What is needed: Reproduce the data in full, exactly as given, leaving images out.

Dataset content:
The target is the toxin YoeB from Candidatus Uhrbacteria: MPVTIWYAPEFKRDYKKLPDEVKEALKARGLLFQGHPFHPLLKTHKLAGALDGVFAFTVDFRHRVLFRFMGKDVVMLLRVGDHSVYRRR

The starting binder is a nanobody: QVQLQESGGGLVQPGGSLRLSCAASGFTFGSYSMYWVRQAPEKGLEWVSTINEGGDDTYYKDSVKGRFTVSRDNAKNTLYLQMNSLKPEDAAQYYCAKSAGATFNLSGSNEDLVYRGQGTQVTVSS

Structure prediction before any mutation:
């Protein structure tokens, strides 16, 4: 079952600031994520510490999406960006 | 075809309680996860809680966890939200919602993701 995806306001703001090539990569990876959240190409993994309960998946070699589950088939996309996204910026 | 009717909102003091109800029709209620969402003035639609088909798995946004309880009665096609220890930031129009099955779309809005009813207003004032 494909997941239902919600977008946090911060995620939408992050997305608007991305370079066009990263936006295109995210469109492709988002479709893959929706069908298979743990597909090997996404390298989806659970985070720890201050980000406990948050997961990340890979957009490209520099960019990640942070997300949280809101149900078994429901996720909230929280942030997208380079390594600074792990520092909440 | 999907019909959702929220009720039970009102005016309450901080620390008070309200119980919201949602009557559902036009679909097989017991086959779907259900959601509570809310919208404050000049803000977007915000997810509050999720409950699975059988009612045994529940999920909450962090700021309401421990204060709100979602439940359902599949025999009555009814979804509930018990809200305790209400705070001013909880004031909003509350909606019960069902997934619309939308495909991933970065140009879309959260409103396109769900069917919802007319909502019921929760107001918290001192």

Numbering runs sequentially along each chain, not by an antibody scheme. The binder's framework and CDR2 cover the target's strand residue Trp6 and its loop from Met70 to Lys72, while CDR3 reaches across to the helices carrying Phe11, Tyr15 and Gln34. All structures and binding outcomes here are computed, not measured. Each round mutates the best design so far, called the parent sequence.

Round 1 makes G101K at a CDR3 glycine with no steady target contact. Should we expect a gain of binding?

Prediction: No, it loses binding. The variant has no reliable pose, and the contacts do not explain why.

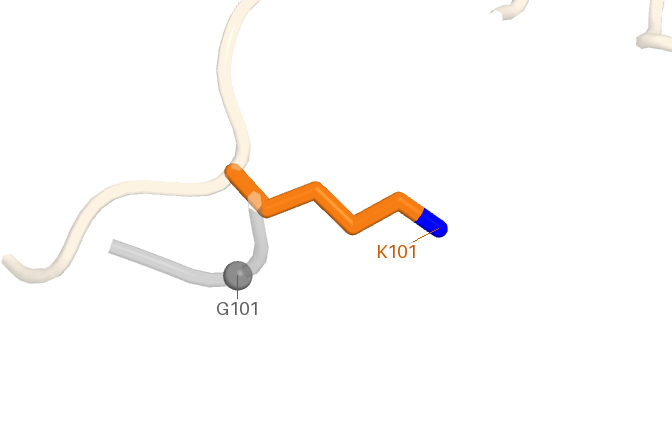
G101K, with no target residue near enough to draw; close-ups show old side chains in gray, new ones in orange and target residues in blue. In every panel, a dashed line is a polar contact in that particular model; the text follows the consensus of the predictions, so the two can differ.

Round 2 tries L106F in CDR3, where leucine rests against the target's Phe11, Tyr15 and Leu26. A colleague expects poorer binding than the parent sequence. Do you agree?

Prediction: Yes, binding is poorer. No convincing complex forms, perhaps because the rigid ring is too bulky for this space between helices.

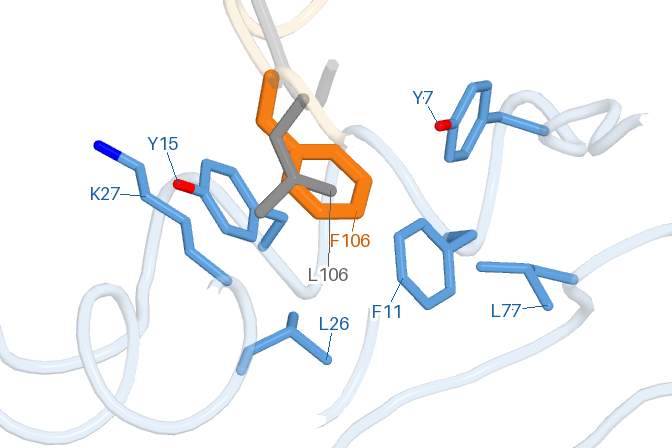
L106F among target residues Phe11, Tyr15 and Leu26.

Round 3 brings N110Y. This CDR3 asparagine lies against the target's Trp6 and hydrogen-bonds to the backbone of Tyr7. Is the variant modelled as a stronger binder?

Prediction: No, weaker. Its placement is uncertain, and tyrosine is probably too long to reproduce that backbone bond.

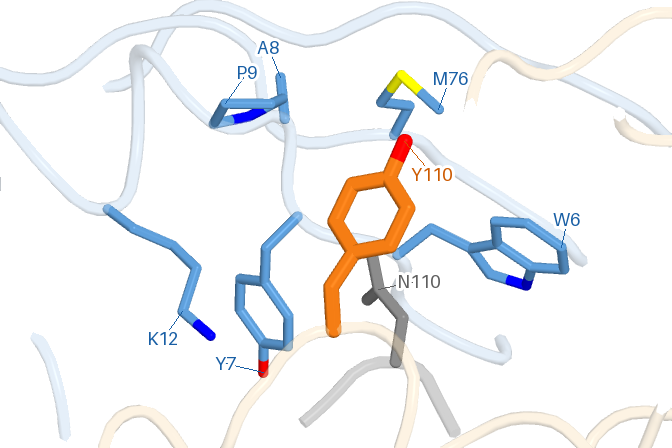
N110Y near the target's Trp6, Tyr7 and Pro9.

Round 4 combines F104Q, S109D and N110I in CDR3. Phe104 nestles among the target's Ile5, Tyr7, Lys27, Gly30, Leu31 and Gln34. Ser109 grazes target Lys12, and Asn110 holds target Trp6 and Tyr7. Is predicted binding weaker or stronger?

Solution for this problem:
The target is the toxin YoeB from Candidatus Uhrbacteria: MPVTIWYAPEFKRDYKKLPDEVKEALKARGLLFQGHPFHPLLKTHKLAGALDGVFAFTVDFRHRVLFRFMGKDVVMLLRVGDHSVYRRR

The starting binder is a nanobody: QVQLQESGGGLVQPGGSLRLSCAASGFTFGSYSMYWVRQAPEKGLEWVSTINEGGDDTYYKDSVKGRFTVSRDNAKNTLYLQMNSLKPEDAAQYYCAKSAGATFNLSGSNEDLVYRGQGTQVTVSS

Structure prediction before any mutation:
């Protein structure tokens, strides 16, 4: 079952600031994520510490999406960006 | 075809309680996860809680966890939200919602993701 995806306001703001090539990569990876959240190409993994309960998946070699589950088939996309996204910026 | 009717909102003091109800029709209620969402003035639609088909798995946004309880009665096609220890930031129009099955779309809005009813207003004032 494909997941239902919600977008946090911060995620939408992050997305608007991305370079066009990263936006295109995210469109492709988002479709893959929706069908298979743990597909090997996404390298989806659970985070720890201050980000406990948050997961990340890979957009490209520099960019990640942070997300949280809101149900078994429901996720909230929280942030997208380079390594600074792990520092909440 | 999907019909959702929220009720039970009102005016309450901080620390008070309200119980919201949602009557559902036009679909097989017991086959779907259900959601509570809310919208404050000049803000977007915000997810509050999720409950699975059988009612045994529940999920909450962090700021309401421990204060709100979602439940359902599949025999009555009814979804509930018990809200305790209400705070001013909880004031909003509350909606019960069902997934619309939308495909991933970065140009879309959260409103396109769900069917919802007319909502019921929760107001918290001192």

Numbering runs sequentially along each chain, not by an antibody scheme. The binder's framework and CDR2 cover the target's strand residue Trp6 and its loop from Met70 to Lys72, while CDR3 reaches across to the helices carrying Phe11, Tyr15 and Gln34. All structures and binding outcomes here are computed, not measured. Each round mutates the best design so far, called the parent sequence.

Round 1 makes G101K at a CDR3 glycine with no steady target contact. Should we expect a gain of binding?

Prediction: No, it loses binding. The variant has no reliable pose, and the contacts do not explain why.

G101K, with no target residue near enough to draw; close-ups show old side chains in gray, new ones in orange and target residues in blue. In every panel, a dashed line is a polar contact in that particular model; the text follows the consensus of the predictions, so the two can differ.

Round 2 tries L106F in CDR3, where leucine rests against the target's Phe11, Tyr15 and Leu26. A colleague expects poorer binding than the parent sequence. Do you agree?

Prediction: Yes, binding is poorer. No convincing complex forms, perhaps because the rigid ring is too bulky for this space between helices.

L106F among target residues Phe11, Tyr15 and Leu26.

Round 3 brings N110Y. This CDR3 asparagine lies against the target's Trp6 and hydrogen-bonds to the backbone of Tyr7. Is the variant modelled as a stronger binder?

Prediction: No, weaker. Its placement is uncertain, and tyrosine is probably too long to reproduce that backbone bond.

N110Y near the target's Trp6, Tyr7 and Pro9.

Round 4 combines F104Q, S109D and N110I in CDR3. Phe104 nestles among the target's Ile5, Tyr7, Lys27, Gly30, Leu31 and Gln34. Ser109 grazes target Lys12, and Asn110 holds target Trp6 and Tyr7. Is predicted binding weaker or stronger?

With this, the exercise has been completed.